◆ **Task**
Among the entries that follow, find every line with the word "glutamine" and list it.

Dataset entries

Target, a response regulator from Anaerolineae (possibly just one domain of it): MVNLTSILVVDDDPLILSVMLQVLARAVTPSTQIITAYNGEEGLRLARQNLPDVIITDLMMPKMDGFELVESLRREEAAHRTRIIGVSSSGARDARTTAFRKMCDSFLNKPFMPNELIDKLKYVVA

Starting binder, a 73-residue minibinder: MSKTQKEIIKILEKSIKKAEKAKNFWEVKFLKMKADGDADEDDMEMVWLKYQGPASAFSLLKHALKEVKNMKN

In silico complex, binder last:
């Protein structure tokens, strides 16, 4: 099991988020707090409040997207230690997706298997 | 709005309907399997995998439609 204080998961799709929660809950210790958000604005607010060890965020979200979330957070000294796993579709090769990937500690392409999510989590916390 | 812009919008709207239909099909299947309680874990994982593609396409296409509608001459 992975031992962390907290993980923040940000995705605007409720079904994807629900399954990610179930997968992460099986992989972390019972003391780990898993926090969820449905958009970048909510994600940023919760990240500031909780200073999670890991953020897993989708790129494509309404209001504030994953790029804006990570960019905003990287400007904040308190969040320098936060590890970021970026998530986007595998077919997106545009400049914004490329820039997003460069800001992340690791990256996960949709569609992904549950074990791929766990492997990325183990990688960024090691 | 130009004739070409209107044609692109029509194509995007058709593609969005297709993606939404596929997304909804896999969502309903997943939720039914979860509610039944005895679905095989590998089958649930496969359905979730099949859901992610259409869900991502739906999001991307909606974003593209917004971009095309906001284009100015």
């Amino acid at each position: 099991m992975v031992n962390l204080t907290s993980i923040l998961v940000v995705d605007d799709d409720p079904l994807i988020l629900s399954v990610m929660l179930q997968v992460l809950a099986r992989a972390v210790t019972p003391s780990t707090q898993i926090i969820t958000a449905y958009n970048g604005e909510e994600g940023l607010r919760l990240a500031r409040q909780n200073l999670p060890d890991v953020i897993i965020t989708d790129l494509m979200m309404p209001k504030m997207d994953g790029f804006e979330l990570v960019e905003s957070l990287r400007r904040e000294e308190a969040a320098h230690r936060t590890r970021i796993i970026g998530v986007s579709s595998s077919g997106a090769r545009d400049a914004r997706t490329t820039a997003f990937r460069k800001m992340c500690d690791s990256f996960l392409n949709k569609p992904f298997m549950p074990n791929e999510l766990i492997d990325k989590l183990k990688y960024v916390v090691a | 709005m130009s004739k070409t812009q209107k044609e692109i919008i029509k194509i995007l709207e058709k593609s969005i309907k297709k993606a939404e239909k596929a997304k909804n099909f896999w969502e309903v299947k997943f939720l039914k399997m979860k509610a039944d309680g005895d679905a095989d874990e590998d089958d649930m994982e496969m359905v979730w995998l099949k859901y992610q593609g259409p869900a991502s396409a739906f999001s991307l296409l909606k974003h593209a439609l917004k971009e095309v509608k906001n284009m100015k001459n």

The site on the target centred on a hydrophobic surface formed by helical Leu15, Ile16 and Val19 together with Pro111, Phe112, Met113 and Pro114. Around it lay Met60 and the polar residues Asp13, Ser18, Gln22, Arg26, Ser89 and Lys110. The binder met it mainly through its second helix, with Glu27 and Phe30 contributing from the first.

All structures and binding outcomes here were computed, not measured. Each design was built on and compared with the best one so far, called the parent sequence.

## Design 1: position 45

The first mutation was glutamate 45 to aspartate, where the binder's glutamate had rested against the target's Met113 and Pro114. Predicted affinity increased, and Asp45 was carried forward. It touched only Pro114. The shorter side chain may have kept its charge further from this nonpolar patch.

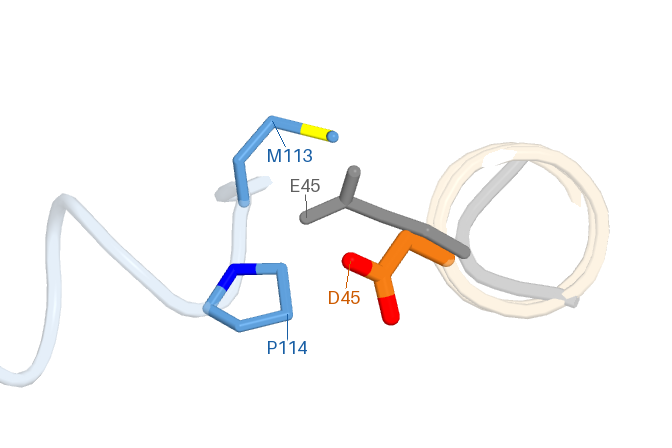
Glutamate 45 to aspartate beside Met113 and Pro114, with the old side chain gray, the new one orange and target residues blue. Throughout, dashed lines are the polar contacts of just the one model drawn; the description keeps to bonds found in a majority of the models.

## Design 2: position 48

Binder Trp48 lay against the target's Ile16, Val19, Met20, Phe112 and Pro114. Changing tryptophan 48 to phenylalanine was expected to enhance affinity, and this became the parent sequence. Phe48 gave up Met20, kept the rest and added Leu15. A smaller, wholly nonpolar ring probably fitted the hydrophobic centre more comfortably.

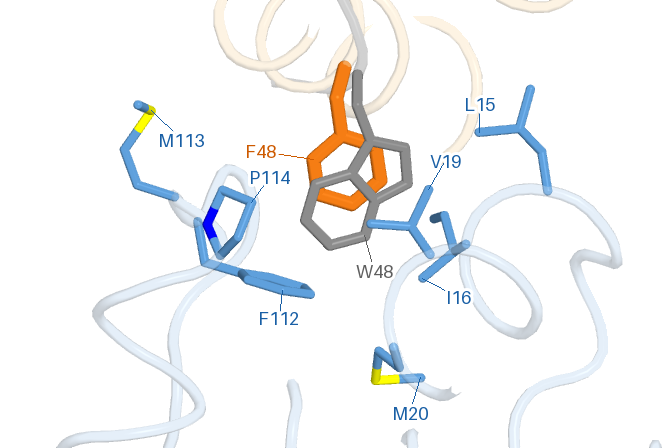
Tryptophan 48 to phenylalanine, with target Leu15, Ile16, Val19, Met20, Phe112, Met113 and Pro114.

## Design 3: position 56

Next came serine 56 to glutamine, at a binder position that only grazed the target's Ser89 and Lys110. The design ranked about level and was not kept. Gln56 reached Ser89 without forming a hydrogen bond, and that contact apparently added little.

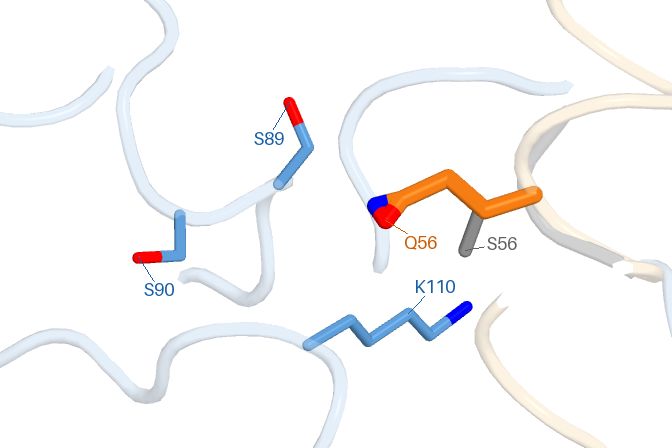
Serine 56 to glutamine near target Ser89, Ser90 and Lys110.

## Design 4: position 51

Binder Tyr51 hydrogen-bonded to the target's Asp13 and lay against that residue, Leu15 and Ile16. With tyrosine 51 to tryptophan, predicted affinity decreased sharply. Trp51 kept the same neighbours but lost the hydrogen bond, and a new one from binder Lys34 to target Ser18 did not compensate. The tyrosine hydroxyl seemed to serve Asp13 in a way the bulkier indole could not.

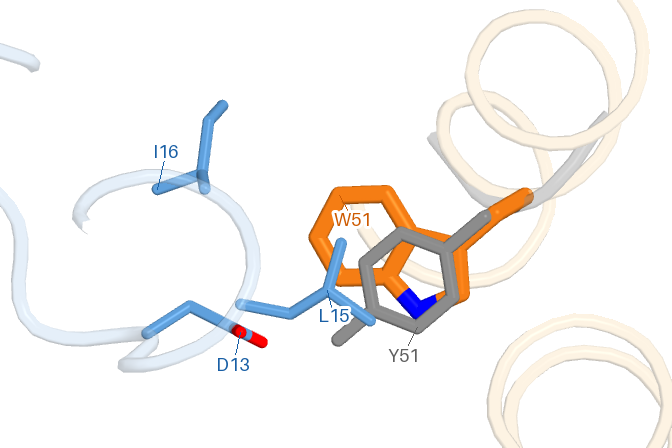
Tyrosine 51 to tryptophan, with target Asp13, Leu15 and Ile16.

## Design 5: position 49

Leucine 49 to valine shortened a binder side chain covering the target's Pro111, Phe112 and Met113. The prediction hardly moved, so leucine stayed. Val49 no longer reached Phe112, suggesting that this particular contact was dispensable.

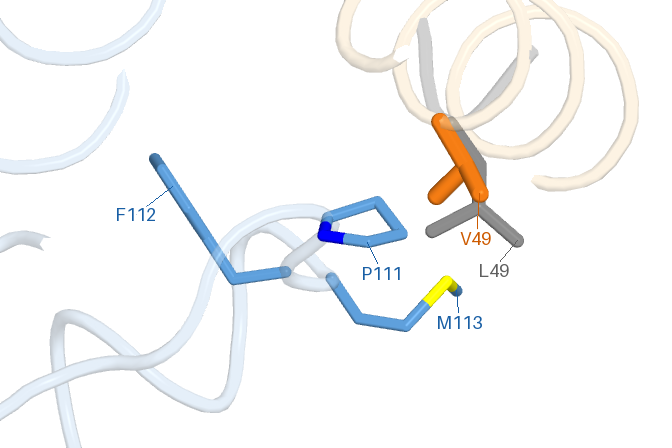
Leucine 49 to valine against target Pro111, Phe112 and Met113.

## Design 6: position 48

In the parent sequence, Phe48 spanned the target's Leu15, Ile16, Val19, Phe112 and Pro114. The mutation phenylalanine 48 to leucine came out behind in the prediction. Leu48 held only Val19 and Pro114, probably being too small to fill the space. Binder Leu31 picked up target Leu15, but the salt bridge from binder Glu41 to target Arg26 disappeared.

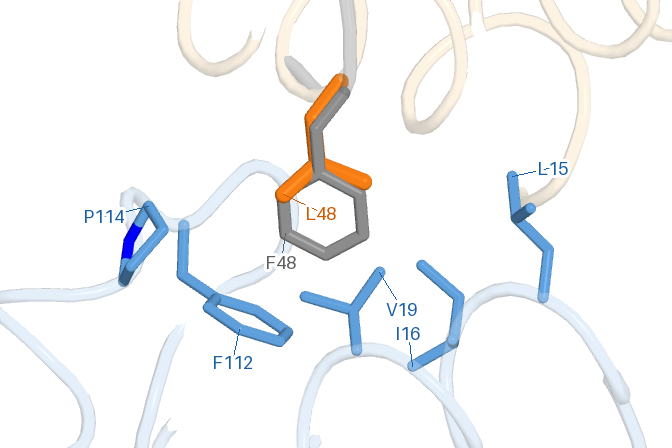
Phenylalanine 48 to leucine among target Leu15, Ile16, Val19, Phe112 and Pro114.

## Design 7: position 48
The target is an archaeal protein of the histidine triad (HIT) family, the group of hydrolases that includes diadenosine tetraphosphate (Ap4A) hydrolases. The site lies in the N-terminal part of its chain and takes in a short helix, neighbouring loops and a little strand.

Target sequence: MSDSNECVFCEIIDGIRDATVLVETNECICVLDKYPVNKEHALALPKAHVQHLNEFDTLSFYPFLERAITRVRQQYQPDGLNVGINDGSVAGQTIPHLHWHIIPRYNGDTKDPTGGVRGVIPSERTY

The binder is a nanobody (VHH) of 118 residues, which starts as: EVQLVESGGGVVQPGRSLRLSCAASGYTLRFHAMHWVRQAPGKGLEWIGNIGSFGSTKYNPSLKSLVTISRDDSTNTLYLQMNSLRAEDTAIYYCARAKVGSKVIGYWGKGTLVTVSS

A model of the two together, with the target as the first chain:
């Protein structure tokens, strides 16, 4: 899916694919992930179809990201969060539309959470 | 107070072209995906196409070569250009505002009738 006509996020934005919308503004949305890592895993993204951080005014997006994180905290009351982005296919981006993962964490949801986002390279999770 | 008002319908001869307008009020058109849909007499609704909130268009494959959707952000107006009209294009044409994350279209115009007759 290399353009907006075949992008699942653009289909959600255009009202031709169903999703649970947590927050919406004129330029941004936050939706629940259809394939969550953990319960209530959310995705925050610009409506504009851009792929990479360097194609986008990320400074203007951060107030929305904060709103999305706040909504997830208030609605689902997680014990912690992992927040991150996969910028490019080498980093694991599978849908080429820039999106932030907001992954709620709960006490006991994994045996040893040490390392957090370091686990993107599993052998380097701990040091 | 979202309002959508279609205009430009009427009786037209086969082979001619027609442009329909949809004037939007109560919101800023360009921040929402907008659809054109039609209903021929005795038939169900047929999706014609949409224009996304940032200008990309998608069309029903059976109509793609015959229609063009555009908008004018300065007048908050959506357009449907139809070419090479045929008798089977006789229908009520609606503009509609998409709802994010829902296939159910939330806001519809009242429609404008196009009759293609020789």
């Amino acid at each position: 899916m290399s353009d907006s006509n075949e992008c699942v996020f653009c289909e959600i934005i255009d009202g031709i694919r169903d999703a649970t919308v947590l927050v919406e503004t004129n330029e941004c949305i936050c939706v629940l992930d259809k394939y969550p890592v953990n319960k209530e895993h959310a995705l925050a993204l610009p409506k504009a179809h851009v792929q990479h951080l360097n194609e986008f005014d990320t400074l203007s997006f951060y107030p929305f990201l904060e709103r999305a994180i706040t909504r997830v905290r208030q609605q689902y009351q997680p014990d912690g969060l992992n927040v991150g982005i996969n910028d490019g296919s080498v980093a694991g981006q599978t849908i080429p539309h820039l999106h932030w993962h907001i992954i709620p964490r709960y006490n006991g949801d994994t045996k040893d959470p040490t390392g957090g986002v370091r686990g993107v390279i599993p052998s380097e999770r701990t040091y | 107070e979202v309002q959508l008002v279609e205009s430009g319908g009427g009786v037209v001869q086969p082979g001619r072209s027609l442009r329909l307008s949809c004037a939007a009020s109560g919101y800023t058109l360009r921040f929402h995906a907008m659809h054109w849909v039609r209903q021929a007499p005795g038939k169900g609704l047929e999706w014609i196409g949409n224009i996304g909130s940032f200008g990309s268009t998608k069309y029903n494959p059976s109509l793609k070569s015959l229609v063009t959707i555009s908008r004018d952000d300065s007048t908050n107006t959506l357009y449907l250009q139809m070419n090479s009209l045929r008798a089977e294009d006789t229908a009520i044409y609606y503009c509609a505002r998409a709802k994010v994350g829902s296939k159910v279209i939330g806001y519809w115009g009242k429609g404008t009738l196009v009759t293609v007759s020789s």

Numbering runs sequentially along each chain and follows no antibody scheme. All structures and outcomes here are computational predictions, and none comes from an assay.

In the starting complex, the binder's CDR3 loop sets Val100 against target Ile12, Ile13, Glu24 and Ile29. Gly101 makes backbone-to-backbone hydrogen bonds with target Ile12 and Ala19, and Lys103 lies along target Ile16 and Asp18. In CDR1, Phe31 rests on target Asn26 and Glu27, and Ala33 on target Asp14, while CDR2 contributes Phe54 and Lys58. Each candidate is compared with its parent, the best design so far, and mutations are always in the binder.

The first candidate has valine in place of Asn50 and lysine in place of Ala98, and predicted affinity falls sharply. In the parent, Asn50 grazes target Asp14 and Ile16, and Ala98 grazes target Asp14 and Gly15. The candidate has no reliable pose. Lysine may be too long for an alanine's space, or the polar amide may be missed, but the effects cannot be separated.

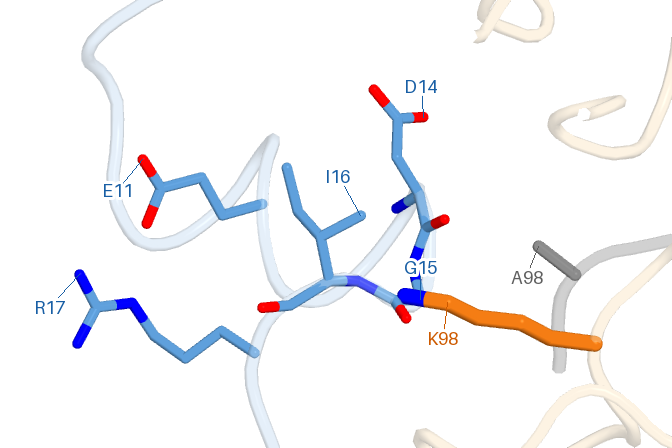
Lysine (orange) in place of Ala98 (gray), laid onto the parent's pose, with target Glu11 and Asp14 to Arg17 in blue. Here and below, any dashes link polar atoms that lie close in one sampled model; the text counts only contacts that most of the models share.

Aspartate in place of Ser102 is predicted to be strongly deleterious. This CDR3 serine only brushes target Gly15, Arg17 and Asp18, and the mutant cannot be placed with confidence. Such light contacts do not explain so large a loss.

◆ **Result for this exercise**
Next came serine 56 to glutamine, at a binder position that only grazed the target's Ser89 and Lys110. The design ranked about level and was not kept. Gln56 reached Ser89 without forming a hydrogen bond, and that contact apparently added little.
Serine 56 to glutamine near target Ser89, Ser90 and Lys110.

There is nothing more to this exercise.